In the 2009 filing, a "Data-Universal" rate element is associated with $35 million in revenue.  This rate element has been included in filings since 1999, but prior to the 2009 filing, negligible revenue was associated with it.  The nature of the "Data-Universal" element isn't clear.  However, innovation is vitally important to the future of telephone companies.  Generating $35 million in revenue in 2009 for the "Data-universal" rate element may be an indication of BellSouth innovating.

*  *  *  *  *

Here's the BellSouth rate-detail dataset.

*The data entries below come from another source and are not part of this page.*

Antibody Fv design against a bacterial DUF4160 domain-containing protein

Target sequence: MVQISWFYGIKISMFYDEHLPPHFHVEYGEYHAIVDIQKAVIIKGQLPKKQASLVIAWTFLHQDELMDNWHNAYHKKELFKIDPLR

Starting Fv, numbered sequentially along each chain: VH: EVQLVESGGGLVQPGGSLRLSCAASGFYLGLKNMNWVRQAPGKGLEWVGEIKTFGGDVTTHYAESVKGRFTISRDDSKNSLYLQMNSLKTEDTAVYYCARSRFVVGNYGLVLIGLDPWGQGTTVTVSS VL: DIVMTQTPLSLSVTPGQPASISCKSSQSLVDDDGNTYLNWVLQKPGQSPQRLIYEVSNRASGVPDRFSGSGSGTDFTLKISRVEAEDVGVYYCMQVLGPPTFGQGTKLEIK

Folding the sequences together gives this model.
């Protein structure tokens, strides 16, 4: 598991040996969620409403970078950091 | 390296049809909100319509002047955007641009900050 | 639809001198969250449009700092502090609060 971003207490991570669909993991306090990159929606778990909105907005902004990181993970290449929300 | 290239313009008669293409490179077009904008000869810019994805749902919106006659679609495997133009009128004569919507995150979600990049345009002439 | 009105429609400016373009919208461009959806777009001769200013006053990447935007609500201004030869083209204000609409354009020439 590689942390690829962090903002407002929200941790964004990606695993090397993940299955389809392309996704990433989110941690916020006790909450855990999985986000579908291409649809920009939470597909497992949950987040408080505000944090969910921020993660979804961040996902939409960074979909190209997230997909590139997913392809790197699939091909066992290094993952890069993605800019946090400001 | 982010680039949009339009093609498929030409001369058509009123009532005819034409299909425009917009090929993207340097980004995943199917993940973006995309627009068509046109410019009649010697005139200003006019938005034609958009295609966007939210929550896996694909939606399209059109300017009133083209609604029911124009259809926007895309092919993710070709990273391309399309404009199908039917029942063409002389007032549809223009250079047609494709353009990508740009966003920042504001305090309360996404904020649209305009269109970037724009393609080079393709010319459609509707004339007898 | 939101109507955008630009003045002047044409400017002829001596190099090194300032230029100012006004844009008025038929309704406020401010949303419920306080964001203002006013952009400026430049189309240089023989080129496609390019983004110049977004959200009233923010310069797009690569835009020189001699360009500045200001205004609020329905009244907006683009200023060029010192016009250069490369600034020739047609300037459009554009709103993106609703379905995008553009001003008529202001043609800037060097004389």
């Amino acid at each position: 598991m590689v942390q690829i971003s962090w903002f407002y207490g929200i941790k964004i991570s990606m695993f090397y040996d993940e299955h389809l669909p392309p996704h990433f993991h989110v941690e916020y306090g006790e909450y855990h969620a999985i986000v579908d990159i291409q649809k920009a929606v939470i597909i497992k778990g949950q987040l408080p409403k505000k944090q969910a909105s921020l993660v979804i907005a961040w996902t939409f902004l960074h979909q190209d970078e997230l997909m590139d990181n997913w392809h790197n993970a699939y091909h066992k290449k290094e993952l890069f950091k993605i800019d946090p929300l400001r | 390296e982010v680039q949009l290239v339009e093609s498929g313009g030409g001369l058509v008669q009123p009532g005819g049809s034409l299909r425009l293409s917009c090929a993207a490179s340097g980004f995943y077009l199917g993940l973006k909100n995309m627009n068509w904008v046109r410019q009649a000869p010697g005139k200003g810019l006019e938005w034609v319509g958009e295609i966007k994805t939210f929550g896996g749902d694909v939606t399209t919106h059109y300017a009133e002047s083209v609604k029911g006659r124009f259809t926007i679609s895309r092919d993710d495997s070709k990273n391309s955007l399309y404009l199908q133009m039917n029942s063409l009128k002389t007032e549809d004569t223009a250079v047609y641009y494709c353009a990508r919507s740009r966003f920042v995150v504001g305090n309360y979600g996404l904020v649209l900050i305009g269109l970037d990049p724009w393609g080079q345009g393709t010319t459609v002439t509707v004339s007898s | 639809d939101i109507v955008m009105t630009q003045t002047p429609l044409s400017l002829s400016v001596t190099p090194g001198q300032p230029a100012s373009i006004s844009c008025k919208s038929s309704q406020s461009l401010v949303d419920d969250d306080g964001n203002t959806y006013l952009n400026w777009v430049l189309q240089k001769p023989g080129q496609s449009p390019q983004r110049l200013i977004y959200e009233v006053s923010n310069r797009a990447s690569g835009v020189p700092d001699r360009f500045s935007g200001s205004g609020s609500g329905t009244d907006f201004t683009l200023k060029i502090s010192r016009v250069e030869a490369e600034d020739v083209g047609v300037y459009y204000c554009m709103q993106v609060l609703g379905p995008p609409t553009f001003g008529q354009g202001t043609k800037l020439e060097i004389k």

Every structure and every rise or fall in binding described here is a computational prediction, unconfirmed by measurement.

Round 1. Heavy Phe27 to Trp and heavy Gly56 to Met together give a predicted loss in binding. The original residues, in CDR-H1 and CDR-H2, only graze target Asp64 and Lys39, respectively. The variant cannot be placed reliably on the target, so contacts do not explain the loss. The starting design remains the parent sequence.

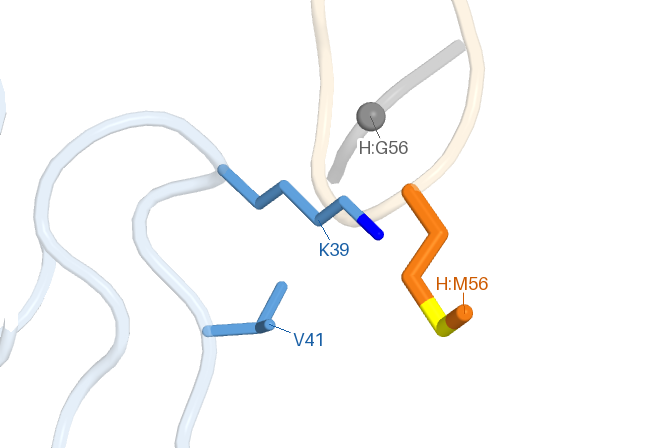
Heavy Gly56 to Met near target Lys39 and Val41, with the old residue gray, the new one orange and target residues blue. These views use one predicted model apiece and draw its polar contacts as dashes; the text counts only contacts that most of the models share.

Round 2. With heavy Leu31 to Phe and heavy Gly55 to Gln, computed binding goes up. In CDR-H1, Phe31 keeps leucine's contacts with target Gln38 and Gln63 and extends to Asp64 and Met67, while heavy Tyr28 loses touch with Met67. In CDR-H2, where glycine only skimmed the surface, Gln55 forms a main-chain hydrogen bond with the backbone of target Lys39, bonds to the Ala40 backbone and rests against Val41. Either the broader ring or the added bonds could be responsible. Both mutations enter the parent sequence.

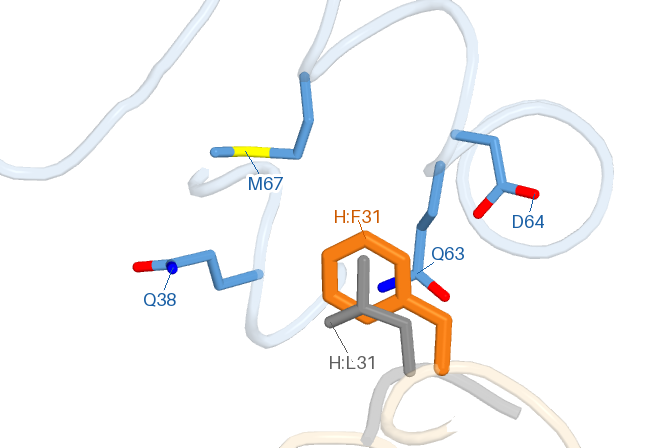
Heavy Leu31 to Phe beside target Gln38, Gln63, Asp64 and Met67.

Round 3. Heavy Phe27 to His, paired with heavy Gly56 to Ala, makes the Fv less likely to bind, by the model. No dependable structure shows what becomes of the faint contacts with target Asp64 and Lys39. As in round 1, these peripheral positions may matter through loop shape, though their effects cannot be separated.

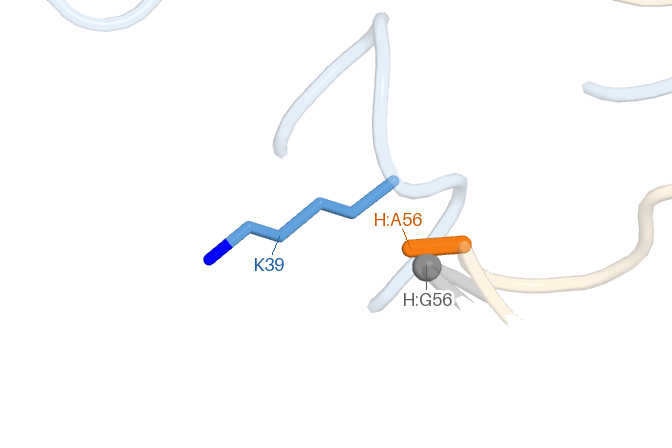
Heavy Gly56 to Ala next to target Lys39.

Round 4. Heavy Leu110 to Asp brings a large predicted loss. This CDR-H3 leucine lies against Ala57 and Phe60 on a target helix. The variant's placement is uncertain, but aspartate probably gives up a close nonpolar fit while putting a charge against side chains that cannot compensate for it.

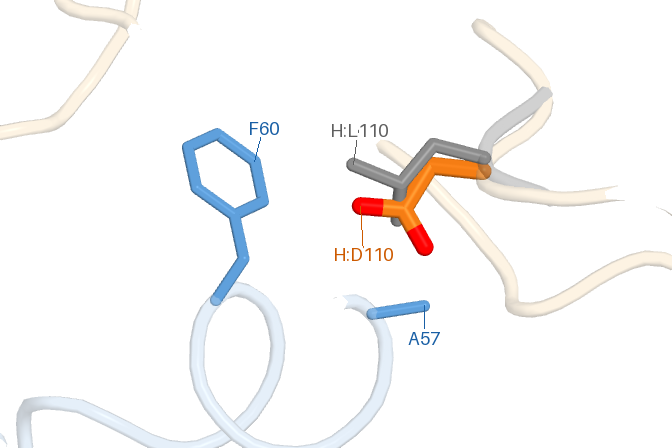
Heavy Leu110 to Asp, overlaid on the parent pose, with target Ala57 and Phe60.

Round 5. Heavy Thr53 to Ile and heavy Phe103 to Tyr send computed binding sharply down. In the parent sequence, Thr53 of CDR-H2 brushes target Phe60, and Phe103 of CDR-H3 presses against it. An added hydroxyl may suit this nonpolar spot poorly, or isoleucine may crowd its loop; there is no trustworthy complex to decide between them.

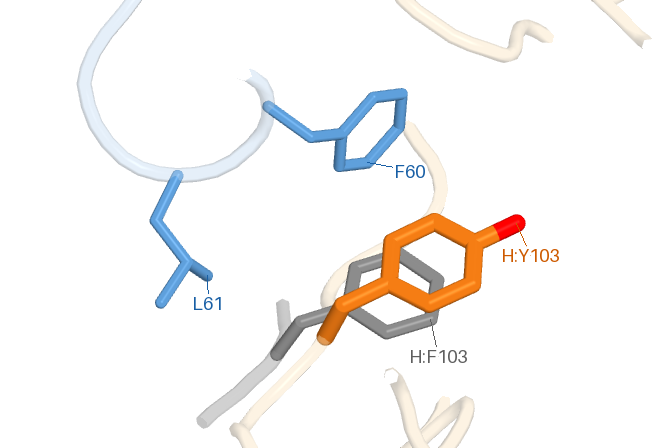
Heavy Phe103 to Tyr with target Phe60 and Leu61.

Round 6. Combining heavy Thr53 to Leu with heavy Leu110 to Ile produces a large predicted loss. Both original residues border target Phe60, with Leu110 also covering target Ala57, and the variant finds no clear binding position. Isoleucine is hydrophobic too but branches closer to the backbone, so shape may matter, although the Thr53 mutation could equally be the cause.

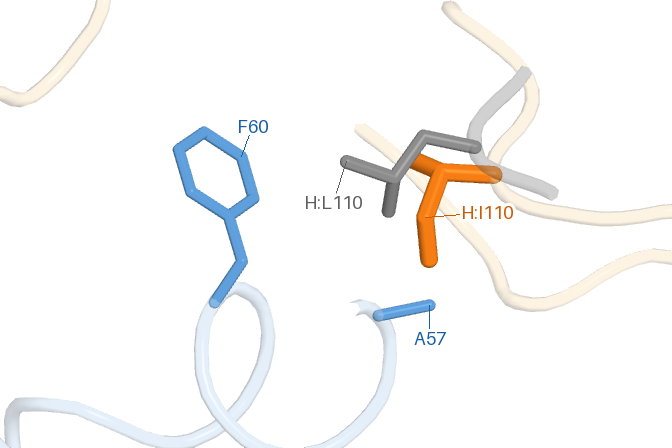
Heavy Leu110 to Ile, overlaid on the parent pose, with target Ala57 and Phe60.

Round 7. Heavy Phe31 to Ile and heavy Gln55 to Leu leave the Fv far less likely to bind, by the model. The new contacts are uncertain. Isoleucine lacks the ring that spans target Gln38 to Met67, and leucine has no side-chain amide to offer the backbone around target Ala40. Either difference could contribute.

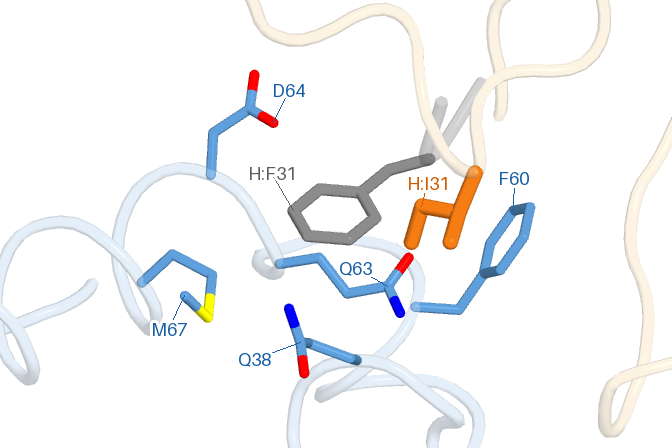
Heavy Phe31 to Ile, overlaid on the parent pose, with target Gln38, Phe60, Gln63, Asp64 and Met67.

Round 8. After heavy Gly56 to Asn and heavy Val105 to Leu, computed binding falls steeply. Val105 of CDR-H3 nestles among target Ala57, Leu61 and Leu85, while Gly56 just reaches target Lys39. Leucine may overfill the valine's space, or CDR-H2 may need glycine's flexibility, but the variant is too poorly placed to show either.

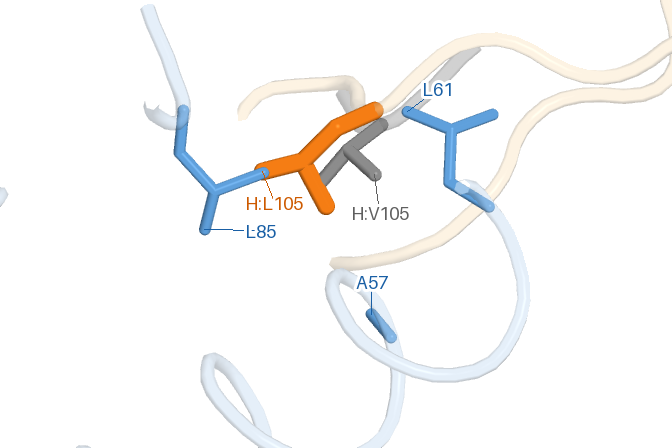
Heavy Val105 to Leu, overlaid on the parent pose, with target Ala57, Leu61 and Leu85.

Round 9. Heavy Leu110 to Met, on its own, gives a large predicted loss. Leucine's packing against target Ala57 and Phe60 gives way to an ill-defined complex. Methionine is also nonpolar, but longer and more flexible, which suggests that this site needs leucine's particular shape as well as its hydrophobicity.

Spreadsheet data discussed above:

Note:

[*] An FCC order adopted on Aug. 5, 1999, set out a procedure ("pricing flexibility" petitions) for removing rate elements from existing price-cap regulation.   On Dec. 15, 2000, the FCC's Common Carrier Bureau granted a BellSouth petition for pricing flexibility.  The order granting that petition apparently isn't online, but an affirming review of that order, which includes a list of the metropolitican statistical areas (MSAs) to which it applies, is online.   Here's a better formated version of the MSA list.  On Nov. 22, 2002, the Bureau adopted an order granting another BellSouth petition for pricing flexibility.  On May 16,2008, the Bureau granted a third BellSouth petition for pricing flexibility.